* [Problem to work on]:
Would you retype every record below exactly as written?

** Input data follows **

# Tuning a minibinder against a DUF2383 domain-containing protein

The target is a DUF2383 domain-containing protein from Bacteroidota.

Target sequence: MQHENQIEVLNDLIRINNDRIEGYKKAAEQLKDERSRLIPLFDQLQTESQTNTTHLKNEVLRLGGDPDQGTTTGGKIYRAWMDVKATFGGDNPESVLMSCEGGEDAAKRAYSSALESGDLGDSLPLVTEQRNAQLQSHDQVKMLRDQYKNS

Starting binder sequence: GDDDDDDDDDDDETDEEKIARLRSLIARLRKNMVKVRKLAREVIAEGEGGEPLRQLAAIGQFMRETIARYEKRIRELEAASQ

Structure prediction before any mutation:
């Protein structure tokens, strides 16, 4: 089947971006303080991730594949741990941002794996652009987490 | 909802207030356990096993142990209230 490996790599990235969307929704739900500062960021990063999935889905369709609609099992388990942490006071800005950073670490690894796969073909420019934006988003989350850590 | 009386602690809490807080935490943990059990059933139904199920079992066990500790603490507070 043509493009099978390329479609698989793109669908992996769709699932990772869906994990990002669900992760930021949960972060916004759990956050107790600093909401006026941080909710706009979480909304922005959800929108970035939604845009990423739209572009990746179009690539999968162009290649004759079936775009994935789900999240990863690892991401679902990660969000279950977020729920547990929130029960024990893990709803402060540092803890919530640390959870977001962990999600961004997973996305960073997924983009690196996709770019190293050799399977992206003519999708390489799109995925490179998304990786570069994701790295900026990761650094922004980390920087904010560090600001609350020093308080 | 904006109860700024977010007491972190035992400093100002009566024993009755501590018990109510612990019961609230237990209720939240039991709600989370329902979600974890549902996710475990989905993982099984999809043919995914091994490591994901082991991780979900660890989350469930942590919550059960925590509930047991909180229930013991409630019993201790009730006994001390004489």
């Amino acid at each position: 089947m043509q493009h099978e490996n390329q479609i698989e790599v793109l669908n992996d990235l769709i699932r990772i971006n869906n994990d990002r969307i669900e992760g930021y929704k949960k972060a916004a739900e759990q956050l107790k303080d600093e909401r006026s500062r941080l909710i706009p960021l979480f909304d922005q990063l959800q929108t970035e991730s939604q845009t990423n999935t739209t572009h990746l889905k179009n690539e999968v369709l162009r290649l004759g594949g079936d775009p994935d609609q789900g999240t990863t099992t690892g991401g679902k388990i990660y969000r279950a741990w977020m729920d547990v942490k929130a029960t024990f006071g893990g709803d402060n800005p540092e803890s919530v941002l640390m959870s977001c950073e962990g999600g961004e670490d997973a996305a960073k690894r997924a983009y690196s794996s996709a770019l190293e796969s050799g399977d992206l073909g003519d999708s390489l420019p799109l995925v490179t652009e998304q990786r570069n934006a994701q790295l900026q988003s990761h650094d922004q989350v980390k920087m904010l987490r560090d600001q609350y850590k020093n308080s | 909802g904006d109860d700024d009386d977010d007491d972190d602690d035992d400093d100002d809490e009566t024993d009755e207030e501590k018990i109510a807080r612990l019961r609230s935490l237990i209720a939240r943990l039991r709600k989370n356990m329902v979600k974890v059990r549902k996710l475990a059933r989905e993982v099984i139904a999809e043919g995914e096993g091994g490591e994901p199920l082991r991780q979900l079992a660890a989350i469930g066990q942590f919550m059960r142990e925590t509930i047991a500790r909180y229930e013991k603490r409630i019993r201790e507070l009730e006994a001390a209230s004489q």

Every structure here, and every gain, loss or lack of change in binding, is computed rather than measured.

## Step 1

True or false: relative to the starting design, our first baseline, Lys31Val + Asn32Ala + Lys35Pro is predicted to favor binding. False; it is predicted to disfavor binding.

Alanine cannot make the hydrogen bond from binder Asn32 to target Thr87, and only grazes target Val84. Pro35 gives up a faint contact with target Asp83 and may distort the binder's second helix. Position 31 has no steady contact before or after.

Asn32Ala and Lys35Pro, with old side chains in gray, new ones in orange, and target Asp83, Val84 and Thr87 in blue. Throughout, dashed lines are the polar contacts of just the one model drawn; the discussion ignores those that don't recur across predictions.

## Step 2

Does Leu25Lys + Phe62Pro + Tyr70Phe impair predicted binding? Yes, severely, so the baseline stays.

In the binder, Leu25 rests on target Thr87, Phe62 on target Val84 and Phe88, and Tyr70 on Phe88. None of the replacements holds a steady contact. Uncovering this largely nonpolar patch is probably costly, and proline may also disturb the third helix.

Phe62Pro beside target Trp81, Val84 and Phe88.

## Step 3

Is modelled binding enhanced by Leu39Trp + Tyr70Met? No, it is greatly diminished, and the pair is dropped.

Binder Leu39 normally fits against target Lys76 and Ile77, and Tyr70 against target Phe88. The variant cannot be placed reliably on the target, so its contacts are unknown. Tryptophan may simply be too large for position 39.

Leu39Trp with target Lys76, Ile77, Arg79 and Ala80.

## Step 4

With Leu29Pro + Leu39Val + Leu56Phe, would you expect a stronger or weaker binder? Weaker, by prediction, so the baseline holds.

** End of Input data **

* [Answer to the problem]:
# Tuning a minibinder against a DUF2383 domain-containing protein

The target is a DUF2383 domain-containing protein from Bacteroidota.

Target sequence: MQHENQIEVLNDLIRINNDRIEGYKKAAEQLKDERSRLIPLFDQLQTESQTNTTHLKNEVLRLGGDPDQGTTTGGKIYRAWMDVKATFGGDNPESVLMSCEGGEDAAKRAYSSALESGDLGDSLPLVTEQRNAQLQSHDQVKMLRDQYKNS

Starting binder sequence: GDDDDDDDDDDDETDEEKIARLRSLIARLRKNMVKVRKLAREVIAEGEGGEPLRQLAAIGQFMRETIARYEKRIRELEAASQ

Structure prediction before any mutation:
């Protein structure tokens, strides 16, 4: 089947971006303080991730594949741990941002794996652009987490 | 909802207030356990096993142990209230 490996790599990235969307929704739900500062960021990063999935889905369709609609099992388990942490006071800005950073670490690894796969073909420019934006988003989350850590 | 009386602690809490807080935490943990059990059933139904199920079992066990500790603490507070 043509493009099978390329479609698989793109669908992996769709699932990772869906994990990002669900992760930021949960972060916004759990956050107790600093909401006026941080909710706009979480909304922005959800929108970035939604845009990423739209572009990746179009690539999968162009290649004759079936775009994935789900999240990863690892991401679902990660969000279950977020729920547990929130029960024990893990709803402060540092803890919530640390959870977001962990999600961004997973996305960073997924983009690196996709770019190293050799399977992206003519999708390489799109995925490179998304990786570069994701790295900026990761650094922004980390920087904010560090600001609350020093308080 | 904006109860700024977010007491972190035992400093100002009566024993009755501590018990109510612990019961609230237990209720939240039991709600989370329902979600974890549902996710475990989905993982099984999809043919995914091994490591994901082991991780979900660890989350469930942590919550059960925590509930047991909180229930013991409630019993201790009730006994001390004489």
């Amino acid at each position: 089947m043509q493009h099978e490996n390329q479609i698989e790599v793109l669908n992996d990235l769709i699932r990772i971006n869906n994990d990002r969307i669900e992760g930021y929704k949960k972060a916004a739900e759990q956050l107790k303080d600093e909401r006026s500062r941080l909710i706009p960021l979480f909304d922005q990063l959800q929108t970035e991730s939604q845009t990423n999935t739209t572009h990746l889905k179009n690539e999968v369709l162009r290649l004759g594949g079936d775009p994935d609609q789900g999240t990863t099992t690892g991401g679902k388990i990660y969000r279950a741990w977020m729920d547990v942490k929130a029960t024990f006071g893990g709803d402060n800005p540092e803890s919530v941002l640390m959870s977001c950073e962990g999600g961004e670490d997973a996305a960073k690894r997924a983009y690196s794996s996709a770019l190293e796969s050799g399977d992206l073909g003519d999708s390489l420019p799109l995925v490179t652009e998304q990786r570069n934006a994701q790295l900026q988003s990761h650094d922004q989350v980390k920087m904010l987490r560090d600001q609350y850590k020093n308080s | 909802g904006d109860d700024d009386d977010d007491d972190d602690d035992d400093d100002d809490e009566t024993d009755e207030e501590k018990i109510a807080r612990l019961r609230s935490l237990i209720a939240r943990l039991r709600k989370n356990m329902v979600k974890v059990r549902k996710l475990a059933r989905e993982v099984i139904a999809e043919g995914e096993g091994g490591e994901p199920l082991r991780q979900l079992a660890a989350i469930g066990q942590f919550m059960r142990e925590t509930i047991a500790r909180y229930e013991k603490r409630i019993r201790e507070l009730e006994a001390a209230s004489q």

Every structure here, and every gain, loss or lack of change in binding, is computed rather than measured.

## Step 1

True or false: relative to the starting design, our first baseline, Lys31Val + Asn32Ala + Lys35Pro is predicted to favor binding. False; it is predicted to disfavor binding.

Alanine cannot make the hydrogen bond from binder Asn32 to target Thr87, and only grazes target Val84. Pro35 gives up a faint contact with target Asp83 and may distort the binder's second helix. Position 31 has no steady contact before or after.

Asn32Ala and Lys35Pro, with old side chains in gray, new ones in orange, and target Asp83, Val84 and Thr87 in blue. Throughout, dashed lines are the polar contacts of just the one model drawn; the discussion ignores those that don't recur across predictions.

## Step 2

Does Leu25Lys + Phe62Pro + Tyr70Phe impair predicted binding? Yes, severely, so the baseline stays.

In the binder, Leu25 rests on target Thr87, Phe62 on target Val84 and Phe88, and Tyr70 on Phe88. None of the replacements holds a steady contact. Uncovering this largely nonpolar patch is probably costly, and proline may also disturb the third helix.

Phe62Pro beside target Trp81, Val84 and Phe88.

## Step 3

Is modelled binding enhanced by Leu39Trp + Tyr70Met? No, it is greatly diminished, and the pair is dropped.

Binder Leu39 normally fits against target Lys76 and Ile77, and Tyr70 against target Phe88. The variant cannot be placed reliably on the target, so its contacts are unknown. Tryptophan may simply be too large for position 39.

Leu39Trp with target Lys76, Ile77, Arg79 and Ala80.

## Step 4

With Leu29Pro + Leu39Val + Leu56Phe, would you expect a stronger or weaker binder? Weaker, by prediction, so the baseline holds.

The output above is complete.